Exercise requirements:
Pictures must not appear in the copy. Restate exactly the lines below from the one with "Colleague: No, far" through the one with "Scientist: Does the T100S", inclusive.

Data records
----------------
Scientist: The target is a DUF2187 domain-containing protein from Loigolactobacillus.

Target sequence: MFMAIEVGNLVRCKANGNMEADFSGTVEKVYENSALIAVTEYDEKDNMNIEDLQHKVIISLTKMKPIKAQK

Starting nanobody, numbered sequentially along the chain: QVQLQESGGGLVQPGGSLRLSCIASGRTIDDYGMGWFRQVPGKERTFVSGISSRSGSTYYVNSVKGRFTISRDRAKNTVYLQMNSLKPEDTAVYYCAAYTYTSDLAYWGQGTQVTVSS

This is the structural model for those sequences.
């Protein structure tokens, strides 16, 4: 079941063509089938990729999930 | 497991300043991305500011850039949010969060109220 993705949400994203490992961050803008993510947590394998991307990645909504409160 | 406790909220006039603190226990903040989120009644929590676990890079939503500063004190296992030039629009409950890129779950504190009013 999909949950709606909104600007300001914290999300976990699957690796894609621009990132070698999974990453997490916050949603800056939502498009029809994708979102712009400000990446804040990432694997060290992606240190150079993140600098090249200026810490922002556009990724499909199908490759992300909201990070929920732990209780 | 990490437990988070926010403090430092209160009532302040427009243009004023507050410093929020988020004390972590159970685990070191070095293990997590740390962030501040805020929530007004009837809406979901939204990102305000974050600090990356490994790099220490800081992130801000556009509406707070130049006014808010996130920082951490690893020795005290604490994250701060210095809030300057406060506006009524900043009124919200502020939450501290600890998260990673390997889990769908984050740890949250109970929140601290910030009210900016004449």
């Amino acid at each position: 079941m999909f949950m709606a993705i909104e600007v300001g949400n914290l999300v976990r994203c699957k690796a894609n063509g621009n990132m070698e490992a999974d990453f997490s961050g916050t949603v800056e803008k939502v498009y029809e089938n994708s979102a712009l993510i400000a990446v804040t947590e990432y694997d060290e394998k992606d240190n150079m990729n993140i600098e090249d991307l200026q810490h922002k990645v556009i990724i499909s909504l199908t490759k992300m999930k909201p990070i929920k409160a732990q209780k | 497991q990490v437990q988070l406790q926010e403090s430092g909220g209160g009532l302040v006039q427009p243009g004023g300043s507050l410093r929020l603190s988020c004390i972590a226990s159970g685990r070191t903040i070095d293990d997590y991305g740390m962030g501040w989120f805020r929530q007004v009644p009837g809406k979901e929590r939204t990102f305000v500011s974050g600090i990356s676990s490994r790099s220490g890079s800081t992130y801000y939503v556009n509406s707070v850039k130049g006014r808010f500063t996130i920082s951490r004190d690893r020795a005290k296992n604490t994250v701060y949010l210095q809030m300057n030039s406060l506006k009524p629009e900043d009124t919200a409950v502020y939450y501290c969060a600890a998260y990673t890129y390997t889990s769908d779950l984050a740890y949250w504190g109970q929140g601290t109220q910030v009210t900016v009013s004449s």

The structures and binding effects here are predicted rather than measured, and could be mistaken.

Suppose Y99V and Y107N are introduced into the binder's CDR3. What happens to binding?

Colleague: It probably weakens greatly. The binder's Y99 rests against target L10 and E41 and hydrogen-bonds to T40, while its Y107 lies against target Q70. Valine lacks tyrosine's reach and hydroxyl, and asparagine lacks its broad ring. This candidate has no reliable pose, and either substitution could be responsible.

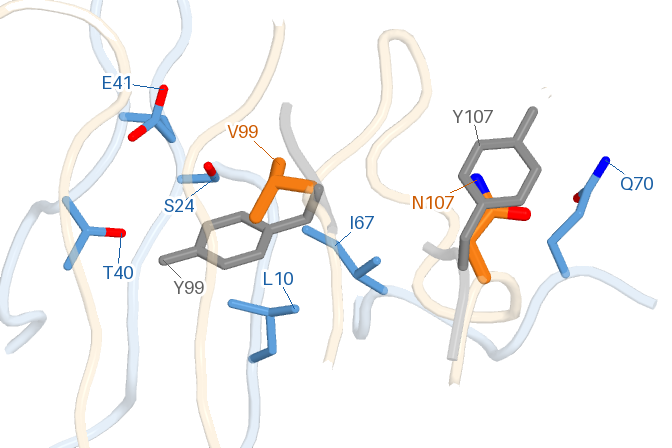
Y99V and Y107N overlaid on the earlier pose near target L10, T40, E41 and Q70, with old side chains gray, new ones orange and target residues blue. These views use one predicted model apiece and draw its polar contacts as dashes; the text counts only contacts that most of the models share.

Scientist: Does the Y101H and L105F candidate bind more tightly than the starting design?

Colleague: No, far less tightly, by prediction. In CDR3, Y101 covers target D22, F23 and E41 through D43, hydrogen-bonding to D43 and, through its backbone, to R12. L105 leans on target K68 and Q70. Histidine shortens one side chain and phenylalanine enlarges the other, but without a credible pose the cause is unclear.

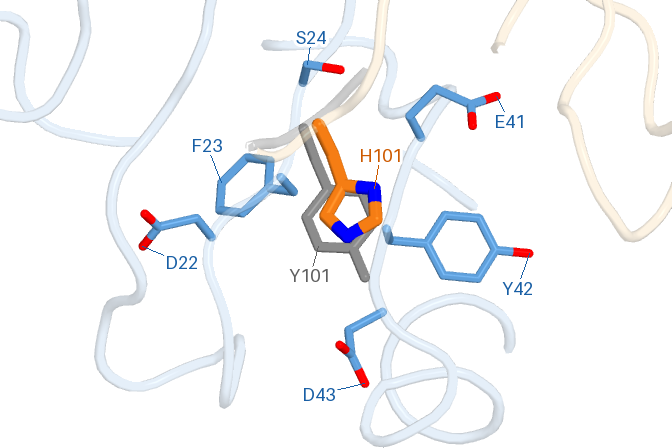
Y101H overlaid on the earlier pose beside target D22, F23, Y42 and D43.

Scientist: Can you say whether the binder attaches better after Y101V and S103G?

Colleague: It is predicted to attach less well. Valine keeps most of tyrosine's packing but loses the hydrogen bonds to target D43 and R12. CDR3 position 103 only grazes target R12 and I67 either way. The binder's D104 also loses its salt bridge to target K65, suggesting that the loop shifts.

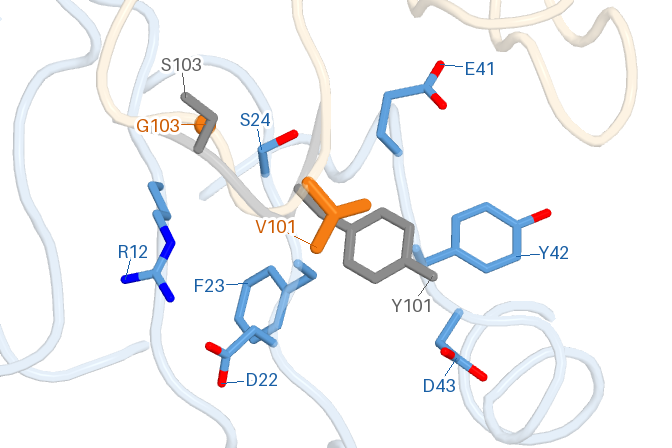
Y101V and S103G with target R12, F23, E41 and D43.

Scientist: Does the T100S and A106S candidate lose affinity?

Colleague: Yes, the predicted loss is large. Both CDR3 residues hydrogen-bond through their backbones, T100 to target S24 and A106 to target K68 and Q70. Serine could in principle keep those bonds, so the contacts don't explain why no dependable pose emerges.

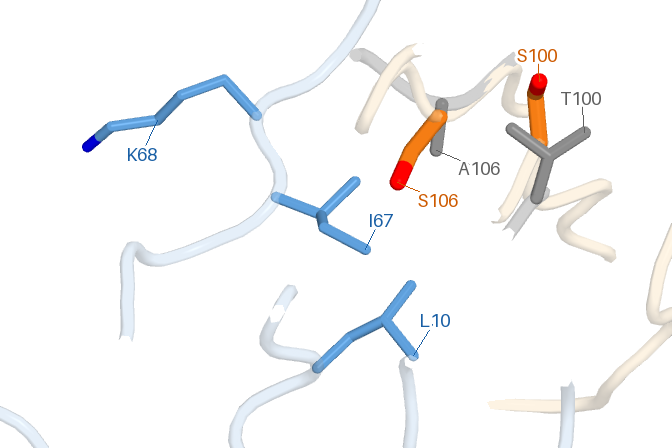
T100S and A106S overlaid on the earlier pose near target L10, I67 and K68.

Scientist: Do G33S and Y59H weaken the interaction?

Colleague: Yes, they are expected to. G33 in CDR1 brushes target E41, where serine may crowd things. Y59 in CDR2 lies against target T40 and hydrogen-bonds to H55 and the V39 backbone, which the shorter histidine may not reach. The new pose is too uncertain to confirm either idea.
----------------
Exercise answer:
Colleague: No, far less tightly, by prediction. In CDR3, Y101 covers target D22, F23 and E41 through D43, hydrogen-bonding to D43 and, through its backbone, to R12. L105 leans on target K68 and Q70. Histidine shortens one side chain and phenylalanine enlarges the other, but without a credible pose the cause is unclear.

Y101H overlaid on the earlier pose beside target D22, F23, Y42 and D43.

Scientist: Can you say whether the binder attaches better after Y101V and S103G?

Colleague: It is predicted to attach less well. Valine keeps most of tyrosine's packing but loses the hydrogen bonds to target D43 and R12. CDR3 position 103 only grazes target R12 and I67 either way. The binder's D104 also loses its salt bridge to target K65, suggesting that the loop shifts.

Y101V and S103G with target R12, F23, E41 and D43.

Scientist: Does the T100S and A106S candidate lose affinity?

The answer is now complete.